尾瀬の自然保護と武田久吉博士

秋の尾瀬ヶ原

もくじ

1.はじめに

尾瀬の話になると、一般的に長蔵小屋を建てた平野長蔵氏が主役になりがちである。尾瀬の素晴らしさを世に知らせ、その真価を伝え、尾瀬のダム化を防止し、又国立公園の指定、等に付いては、武田久吉博士の存在と努力に負うところが多大であり、武田久吉博士なかりせば尾瀬はダム化され、貯水池になっていたかもしれない。

私が何としても尾瀬と武田久吉博士との歴史を書こうと思ったきっかけは、長野県松本市に生まれで、昭和の初めに多くの山岳名著を世に送り出した梓書房社長だった、岡茂雄氏の著書「閑居漫筆」(1986年6月発刊)を昨年読んでからである。この本の中には岡氏が関係者から聞き、調査した平野家と武田久吉博士との一般に語られていない重要な事実が書かれていたからである。

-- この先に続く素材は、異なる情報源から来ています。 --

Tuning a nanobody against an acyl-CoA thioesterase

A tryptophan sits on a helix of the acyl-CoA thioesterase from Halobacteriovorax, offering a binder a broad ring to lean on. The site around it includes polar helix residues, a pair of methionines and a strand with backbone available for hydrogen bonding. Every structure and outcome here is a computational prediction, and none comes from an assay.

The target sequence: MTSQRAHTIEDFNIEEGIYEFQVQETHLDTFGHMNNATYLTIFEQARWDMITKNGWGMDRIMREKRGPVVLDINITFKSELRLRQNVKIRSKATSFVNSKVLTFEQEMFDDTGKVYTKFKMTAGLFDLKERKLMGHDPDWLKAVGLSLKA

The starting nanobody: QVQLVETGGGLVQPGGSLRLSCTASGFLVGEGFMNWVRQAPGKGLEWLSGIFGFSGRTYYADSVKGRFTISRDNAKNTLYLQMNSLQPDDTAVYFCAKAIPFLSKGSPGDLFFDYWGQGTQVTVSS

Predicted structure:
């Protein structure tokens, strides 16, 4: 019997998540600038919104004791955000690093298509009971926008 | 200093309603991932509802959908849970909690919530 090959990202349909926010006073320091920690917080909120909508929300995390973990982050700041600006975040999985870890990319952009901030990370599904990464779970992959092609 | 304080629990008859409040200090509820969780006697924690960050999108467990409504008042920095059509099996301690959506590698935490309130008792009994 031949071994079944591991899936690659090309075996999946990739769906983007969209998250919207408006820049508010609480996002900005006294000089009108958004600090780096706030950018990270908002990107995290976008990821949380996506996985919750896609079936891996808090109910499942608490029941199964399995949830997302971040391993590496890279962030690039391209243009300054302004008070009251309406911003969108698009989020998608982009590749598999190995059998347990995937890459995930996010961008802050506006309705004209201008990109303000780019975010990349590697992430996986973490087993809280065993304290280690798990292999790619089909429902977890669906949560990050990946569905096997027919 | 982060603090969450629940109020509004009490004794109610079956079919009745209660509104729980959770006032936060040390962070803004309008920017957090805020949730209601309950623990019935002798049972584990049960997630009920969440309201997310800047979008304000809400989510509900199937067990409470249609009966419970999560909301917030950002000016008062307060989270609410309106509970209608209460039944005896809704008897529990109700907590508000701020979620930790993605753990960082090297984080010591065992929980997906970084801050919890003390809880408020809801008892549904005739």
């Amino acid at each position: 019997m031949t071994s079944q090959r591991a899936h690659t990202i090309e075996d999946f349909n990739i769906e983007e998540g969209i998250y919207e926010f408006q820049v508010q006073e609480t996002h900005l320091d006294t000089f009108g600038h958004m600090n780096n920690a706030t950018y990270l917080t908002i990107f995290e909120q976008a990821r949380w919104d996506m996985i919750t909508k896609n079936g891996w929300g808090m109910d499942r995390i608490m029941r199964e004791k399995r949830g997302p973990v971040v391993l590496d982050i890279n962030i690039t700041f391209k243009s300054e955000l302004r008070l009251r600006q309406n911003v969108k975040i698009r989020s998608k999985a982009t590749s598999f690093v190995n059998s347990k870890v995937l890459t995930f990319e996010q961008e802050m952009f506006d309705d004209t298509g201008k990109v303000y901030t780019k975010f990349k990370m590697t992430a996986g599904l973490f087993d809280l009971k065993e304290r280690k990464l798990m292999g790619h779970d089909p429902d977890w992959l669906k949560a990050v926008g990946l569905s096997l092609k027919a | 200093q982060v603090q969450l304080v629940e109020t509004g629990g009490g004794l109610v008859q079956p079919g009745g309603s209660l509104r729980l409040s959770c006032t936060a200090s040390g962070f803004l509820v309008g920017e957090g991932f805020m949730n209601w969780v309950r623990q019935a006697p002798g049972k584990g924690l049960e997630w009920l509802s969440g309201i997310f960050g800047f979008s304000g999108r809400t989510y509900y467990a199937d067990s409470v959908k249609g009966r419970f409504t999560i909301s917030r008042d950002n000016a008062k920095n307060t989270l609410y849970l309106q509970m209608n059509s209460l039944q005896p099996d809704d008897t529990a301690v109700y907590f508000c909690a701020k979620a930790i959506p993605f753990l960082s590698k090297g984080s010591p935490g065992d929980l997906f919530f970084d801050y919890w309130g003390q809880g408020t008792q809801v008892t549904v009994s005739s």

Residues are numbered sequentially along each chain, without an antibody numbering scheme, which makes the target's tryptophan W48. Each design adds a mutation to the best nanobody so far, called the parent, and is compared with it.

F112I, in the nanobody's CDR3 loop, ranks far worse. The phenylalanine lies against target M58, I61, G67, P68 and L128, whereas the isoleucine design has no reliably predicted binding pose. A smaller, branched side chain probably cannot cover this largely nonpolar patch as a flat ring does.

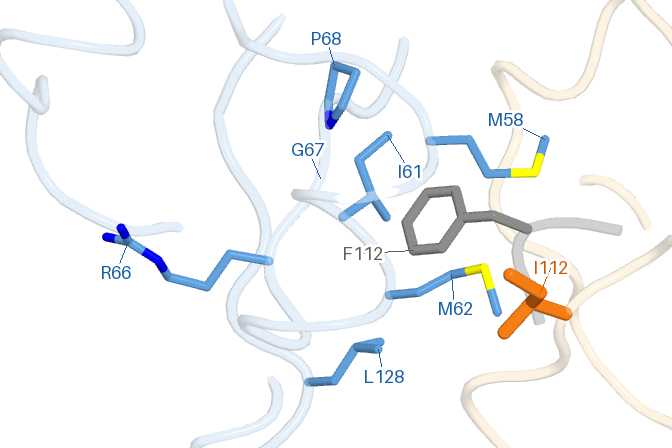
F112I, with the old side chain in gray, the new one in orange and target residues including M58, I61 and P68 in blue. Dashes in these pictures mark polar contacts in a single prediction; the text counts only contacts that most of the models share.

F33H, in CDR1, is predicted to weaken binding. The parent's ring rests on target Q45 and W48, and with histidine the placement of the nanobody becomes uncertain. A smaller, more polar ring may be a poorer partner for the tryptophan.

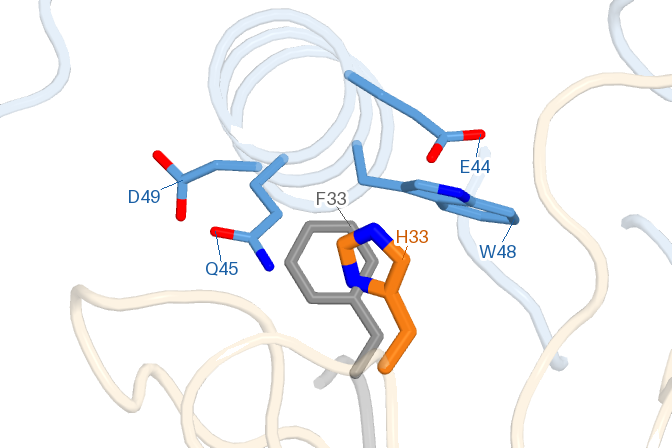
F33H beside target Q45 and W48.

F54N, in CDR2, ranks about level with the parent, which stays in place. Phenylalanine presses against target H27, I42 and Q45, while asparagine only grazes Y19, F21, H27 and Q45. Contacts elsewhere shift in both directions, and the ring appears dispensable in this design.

「草加山の会」創立当時の原点と言われる「尾瀬」への一つの認識として、この文章を読んで頂ければ幸いです。 この問題を書くに当たり資料としての古書、新書を買い集めていたが、必要な資料もほぼ集まったので、この辺りで纏めてみようと思い立ち書くこととした。

武田久吉博士

武田久吉博士は植物学教授として北大、京大の教壇に立ち大正、昭和と活躍し、かつ日本山岳会会長まで歴任した登山家であり、また高山植物の大家でもあるので、高山植物に関する著作も多い。また幕末時代イギリスの公使パークスの通訳として、高杉晋作や西郷隆盛等に会い、幕末の志士達にも信頼され、のちに東南アジアの大使を歴任しイギリスで、「サー」の称号を頂いた程の、日本の歴史に残る偉大な外交官「アーネスト、サトウ」を父に持つ運命を背負っている。「サトウ」という名前は何か日本人の様に感じるが完全なイギリス人であり、武田久吉博士の風貌は正に外国人である。この為武田久吉博士の事を書くとなると多くの資料、特に「アーネスト、サトウ」関係の物も必要となる。「アーネスト、サトウ」も登山好きで日本の多くの山々を登っており、明治14年に日本で始めて北アルプスを含めた旅行ガイドブック「日本旅行案内記」を発行している。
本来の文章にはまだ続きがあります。